* _YOUR TASK_: Below is a block of entries; repeat exactly the lines starting at the line that contains "G60E and G61A beside target Asp64 and Pro75." and ending at the line that contains "## 7. F2Y, T3V, Y45F and F69L", both included.

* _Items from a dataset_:

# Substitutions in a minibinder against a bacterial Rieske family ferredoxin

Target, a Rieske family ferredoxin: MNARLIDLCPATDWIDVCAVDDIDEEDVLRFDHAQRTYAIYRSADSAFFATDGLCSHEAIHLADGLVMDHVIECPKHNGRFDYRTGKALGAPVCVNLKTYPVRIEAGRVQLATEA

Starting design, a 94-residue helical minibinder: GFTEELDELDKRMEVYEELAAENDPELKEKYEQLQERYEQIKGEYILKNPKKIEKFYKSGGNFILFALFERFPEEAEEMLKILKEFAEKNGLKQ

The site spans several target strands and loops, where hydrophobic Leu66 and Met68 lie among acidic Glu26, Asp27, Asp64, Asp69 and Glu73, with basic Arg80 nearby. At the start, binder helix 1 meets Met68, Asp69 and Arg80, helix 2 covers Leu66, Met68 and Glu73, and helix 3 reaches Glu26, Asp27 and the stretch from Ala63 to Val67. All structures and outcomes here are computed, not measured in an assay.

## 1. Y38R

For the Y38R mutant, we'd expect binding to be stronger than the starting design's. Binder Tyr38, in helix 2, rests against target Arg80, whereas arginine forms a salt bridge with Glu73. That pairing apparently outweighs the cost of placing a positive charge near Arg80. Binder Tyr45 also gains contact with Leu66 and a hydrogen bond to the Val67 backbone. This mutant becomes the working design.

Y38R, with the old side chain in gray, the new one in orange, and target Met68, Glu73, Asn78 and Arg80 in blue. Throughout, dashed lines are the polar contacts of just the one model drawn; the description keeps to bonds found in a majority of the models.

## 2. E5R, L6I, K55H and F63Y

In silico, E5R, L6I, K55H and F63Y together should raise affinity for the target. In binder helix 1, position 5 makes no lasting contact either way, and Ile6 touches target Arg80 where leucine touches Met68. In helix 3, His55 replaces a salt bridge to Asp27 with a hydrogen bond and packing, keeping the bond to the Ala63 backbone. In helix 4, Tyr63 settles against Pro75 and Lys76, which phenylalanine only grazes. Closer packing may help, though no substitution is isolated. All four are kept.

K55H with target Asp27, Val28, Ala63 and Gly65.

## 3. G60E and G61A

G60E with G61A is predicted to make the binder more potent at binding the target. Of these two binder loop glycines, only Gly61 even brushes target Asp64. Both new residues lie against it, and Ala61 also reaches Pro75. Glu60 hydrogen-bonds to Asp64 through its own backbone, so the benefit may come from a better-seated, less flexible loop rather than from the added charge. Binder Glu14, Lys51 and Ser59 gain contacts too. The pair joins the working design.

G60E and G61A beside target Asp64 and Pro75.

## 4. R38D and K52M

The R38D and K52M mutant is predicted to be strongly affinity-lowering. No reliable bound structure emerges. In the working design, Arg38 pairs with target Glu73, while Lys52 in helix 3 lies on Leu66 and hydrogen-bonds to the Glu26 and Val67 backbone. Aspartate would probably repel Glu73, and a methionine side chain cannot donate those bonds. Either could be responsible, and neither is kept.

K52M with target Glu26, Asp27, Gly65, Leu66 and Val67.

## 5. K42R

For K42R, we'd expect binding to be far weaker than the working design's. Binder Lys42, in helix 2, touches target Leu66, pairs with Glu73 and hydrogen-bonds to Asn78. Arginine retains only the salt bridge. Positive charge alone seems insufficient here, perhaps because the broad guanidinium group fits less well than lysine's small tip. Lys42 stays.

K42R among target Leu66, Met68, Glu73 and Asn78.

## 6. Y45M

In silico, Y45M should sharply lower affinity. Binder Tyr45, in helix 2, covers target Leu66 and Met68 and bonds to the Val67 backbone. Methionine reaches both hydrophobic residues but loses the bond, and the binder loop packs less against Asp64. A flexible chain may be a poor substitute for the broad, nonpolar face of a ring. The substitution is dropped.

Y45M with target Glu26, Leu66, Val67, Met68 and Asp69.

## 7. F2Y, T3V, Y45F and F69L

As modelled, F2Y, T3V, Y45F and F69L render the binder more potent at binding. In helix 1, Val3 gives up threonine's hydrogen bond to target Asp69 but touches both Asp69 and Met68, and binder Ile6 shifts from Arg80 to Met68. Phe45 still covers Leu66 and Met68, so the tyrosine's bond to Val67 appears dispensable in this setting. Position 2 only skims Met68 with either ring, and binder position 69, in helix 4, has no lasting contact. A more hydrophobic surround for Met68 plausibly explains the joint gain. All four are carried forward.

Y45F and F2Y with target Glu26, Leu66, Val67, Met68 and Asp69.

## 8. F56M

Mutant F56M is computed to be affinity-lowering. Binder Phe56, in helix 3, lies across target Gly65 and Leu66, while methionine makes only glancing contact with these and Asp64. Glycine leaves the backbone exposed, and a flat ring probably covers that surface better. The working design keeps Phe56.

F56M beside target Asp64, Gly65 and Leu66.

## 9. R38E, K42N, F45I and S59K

* _TASK RESPONSE_:
G60E and G61A beside target Asp64 and Pro75.

## 4. R38D and K52M

The R38D and K52M mutant is predicted to be strongly affinity-lowering. No reliable bound structure emerges. In the working design, Arg38 pairs with target Glu73, while Lys52 in helix 3 lies on Leu66 and hydrogen-bonds to the Glu26 and Val67 backbone. Aspartate would probably repel Glu73, and a methionine side chain cannot donate those bonds. Either could be responsible, and neither is kept.

K52M with target Glu26, Asp27, Gly65, Leu66 and Val67.

## 5. K42R

For K42R, we'd expect binding to be far weaker than the working design's. Binder Lys42, in helix 2, touches target Leu66, pairs with Glu73 and hydrogen-bonds to Asn78. Arginine retains only the salt bridge. Positive charge alone seems insufficient here, perhaps because the broad guanidinium group fits less well than lysine's small tip. Lys42 stays.

K42R among target Leu66, Met68, Glu73 and Asn78.

## 6. Y45M

In silico, Y45M should sharply lower affinity. Binder Tyr45, in helix 2, covers target Leu66 and Met68 and bonds to the Val67 backbone. Methionine reaches both hydrophobic residues but loses the bond, and the binder loop packs less against Asp64. A flexible chain may be a poor substitute for the broad, nonpolar face of a ring. The substitution is dropped.

Y45M with target Glu26, Leu66, Val67, Met68 and Asp69.

## 7. F2Y, T3V, Y45F and F69L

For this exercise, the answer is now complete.